At the same time, production costs in Asia are increasing, with salary increases easily outstripping inflation.
And election-related violence in recent months has disrupted Bangladesh’s clothing industry, the second-biggest after China. In addition, strikes by garment workers in Cambodia, another major supplier, have increased pressure on global firms.
Tesco, the world’s third-largest retailer, recently announced it expects to source more clothes from Ethiopia.
Hennes & Mauritz, popularly known as H&M, the world’s second-biggest fashion retailer, also said it sees good opportunities for producing clothing in Ethiopia and across sub-Saharan Africa.
Ethiopia currently has 60 garment factories and 15 textile mills in operation, as the country tries to position itself as the next source country for the world’s clothing industry, according to Tadesse Haile, state minister for Industry.
Ethiopia’s new role as an awakening textile giant is helped by an abundance of cotton — millions of hectares suitable for growing cotton remain untapped — and labour, thanks to a population of about 90 million, with a large proportion under the age of 30.
That this influx of foreign companies might squeeze out local manufacturers is not a concern, Fassil says. The massive textile market means there is plenty of room.
Also, he says, competition spurs efficiency and technological upgrades: “Hence we welcome investments from all over the world.”
So as international companies try diversifying from relying on Asian sourcing — H&M is one of the biggest buyers of garments from Bangladesh — Ethiopia increasingly appears to be a beneficiary.
Tesco predicts that by 2014 and 2015 it will export about 1.5 to two million dollars of products from Ethiopia, increasing to about 11 million dollars by 2016 and 2017.

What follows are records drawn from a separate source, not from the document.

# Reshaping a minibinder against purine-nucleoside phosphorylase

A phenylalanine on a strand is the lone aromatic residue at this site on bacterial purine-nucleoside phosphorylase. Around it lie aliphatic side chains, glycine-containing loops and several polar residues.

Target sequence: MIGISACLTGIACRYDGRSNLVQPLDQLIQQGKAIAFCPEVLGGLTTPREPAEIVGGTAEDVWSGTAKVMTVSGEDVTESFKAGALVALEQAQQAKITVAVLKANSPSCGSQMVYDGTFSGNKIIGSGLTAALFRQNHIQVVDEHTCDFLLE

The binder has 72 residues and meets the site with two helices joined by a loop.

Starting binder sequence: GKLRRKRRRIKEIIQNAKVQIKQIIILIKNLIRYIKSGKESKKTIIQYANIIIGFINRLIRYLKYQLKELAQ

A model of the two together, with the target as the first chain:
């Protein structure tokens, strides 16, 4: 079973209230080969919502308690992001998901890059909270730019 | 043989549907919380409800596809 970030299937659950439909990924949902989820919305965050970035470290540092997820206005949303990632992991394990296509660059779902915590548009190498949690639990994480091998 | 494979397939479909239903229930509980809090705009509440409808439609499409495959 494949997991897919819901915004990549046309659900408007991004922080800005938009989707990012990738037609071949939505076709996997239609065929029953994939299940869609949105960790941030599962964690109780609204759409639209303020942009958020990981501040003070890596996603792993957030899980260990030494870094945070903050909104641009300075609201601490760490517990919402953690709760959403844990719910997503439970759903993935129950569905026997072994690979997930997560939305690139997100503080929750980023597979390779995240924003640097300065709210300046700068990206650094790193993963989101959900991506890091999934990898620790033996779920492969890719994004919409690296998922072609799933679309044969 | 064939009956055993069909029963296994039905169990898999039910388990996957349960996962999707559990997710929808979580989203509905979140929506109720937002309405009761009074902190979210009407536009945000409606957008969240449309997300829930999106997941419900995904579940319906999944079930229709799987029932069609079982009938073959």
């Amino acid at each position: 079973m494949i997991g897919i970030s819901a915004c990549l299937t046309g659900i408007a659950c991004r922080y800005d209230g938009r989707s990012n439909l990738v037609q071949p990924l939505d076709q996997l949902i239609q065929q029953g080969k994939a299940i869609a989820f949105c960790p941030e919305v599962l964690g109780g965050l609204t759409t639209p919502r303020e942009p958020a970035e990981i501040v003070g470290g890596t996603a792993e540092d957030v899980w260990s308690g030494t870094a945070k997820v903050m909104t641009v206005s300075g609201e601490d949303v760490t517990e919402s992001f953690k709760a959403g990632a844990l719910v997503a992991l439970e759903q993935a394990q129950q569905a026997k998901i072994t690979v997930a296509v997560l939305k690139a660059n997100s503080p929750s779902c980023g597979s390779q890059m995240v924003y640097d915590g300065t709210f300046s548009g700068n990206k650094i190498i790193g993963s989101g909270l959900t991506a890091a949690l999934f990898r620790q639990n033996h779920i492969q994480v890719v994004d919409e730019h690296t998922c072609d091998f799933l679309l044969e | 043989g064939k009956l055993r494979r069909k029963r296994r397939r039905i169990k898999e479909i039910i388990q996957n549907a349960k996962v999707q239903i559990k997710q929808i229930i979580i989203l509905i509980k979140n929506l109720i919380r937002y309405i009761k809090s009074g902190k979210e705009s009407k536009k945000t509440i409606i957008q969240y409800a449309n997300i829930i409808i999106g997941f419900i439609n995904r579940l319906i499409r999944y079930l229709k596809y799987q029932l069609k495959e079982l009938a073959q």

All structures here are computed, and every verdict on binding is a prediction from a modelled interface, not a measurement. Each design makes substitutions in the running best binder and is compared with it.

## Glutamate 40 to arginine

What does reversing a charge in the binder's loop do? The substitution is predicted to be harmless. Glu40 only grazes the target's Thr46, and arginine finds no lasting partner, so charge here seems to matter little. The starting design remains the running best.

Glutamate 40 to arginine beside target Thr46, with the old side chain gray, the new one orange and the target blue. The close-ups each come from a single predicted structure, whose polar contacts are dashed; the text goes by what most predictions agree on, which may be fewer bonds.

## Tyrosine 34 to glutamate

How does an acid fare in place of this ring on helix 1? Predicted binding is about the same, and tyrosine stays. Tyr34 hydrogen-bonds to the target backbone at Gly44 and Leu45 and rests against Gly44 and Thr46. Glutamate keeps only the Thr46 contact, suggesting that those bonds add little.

At the same time, foreign companies are particularly sensitive about the need for regulated growth and ethically sound practices, so that mistakes made elsewhere in the world are not repeated.
“It really matters to us that clothes are produced in good conditions and everyone involved is treated decently,” Giles Bolton, the ethical trading director at Tesco, tells IPS.

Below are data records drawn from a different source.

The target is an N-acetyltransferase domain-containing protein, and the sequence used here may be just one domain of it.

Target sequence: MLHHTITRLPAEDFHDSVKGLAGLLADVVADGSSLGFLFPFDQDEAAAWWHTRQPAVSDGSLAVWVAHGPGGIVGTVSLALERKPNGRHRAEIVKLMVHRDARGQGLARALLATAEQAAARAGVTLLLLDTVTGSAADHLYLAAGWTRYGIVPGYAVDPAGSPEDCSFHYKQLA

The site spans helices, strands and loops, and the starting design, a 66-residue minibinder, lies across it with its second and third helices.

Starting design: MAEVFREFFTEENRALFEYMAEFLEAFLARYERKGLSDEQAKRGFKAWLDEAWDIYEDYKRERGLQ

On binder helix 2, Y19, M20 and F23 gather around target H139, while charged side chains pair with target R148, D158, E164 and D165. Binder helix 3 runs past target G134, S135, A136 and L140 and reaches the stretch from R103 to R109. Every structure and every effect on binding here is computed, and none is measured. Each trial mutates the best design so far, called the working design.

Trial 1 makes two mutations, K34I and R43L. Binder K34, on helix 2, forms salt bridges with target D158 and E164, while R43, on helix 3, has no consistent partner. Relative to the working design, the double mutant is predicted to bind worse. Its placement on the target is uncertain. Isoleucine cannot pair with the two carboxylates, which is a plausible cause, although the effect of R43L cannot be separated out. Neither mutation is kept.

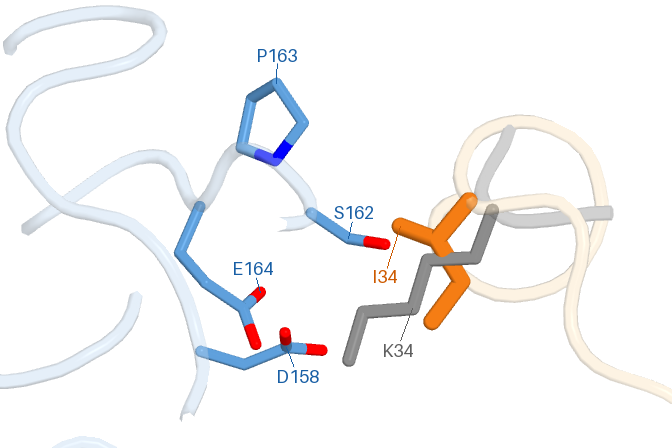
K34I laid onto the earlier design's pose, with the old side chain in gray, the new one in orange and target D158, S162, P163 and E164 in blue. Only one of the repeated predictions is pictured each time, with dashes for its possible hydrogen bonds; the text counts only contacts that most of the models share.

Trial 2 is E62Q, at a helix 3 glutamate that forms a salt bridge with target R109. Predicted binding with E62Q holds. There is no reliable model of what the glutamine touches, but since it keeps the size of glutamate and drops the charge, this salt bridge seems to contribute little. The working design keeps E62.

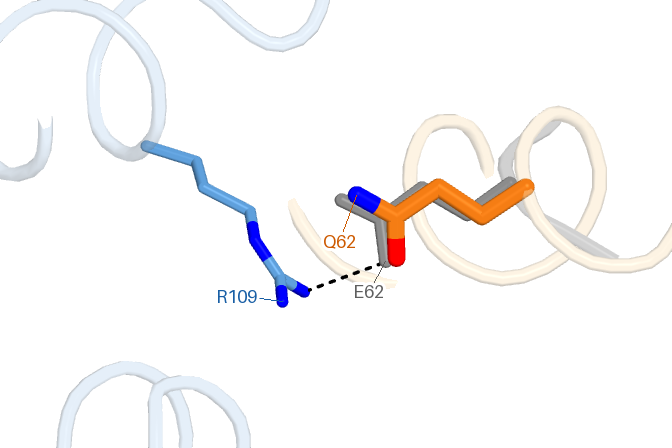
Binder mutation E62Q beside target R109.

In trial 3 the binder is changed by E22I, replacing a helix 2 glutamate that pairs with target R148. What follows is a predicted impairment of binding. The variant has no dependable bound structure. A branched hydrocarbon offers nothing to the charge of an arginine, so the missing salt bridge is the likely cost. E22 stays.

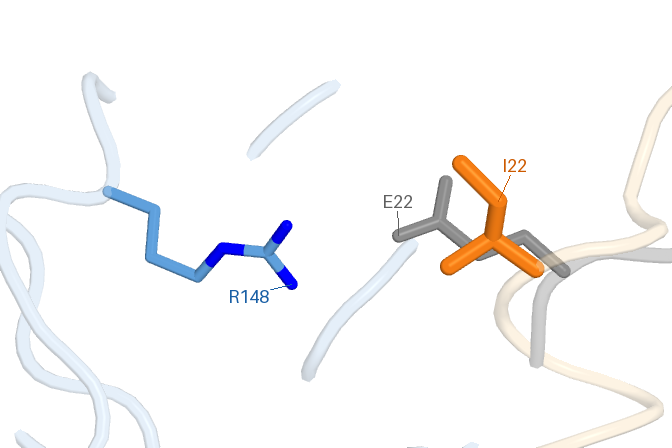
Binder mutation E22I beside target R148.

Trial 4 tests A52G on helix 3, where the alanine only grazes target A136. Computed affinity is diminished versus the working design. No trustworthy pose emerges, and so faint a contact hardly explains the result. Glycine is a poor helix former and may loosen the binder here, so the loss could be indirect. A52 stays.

Hence the company is engaging closely with the Ethiopian government and local business to ensure the long-term development of a well-regulated, ethical clothing industry, he adds.
An advantage in Ethiopia is many suppliers have worker unions which ensure effective dialogue between workers and employers, Anna Eriksson, a spokesperson for H&M, tells IPS.
At Salem’s the weavers appear content working away in the smart and breezy compound. But like most employees, they have concerns.
Weaving is a difficult and physically demanding job, Samson Sesete, who has been a weaver for seven years, tells IPS.
And they are paid per item, which means incomes vary, 21-year-old Teshome Onke, who began weaving at 14 in southern Ethiopia, tells IPS.
Fast weavers can earn about 2,000 birr (110 dollars) per month, he says, though their slower companions average closer to 1,500 birr (81 dollars).
And being paid for an item that is then sold for at least twice the cost appears a source of frustration.
Salem says she discusses wages with the weavers, acknowledging how they always want to be paid more.
“But then I wouldn’t be able to sell anything,” she points out.
A 25 percent mark up in price covers overheads, Salem says. A further 65 percent is the maximum profit margin that could be added, and 30 percent of this goes to the government in taxes.
Another challenge for a small business like hers is access to capital. Banks want to see collateral — colourful designs and ideas are not sufficient — and currently she doesn’t have enough.
Across the road Salem has a second compound where she wants to employ dozens more weavers to grow the business.
But currently it’s still too early to commit to expansion.
“Although we are getting plenty of interest, I’m waiting to see whether questions turn into orders,” Salem says.
And even if those orders come, she acknowledges that it will be hard work within the highly-competitive international market where order quotas must be delivered on time, every time.
“You have to strive for perfection,” Salem says. “All of us need to adapt our mindsets for the international market.”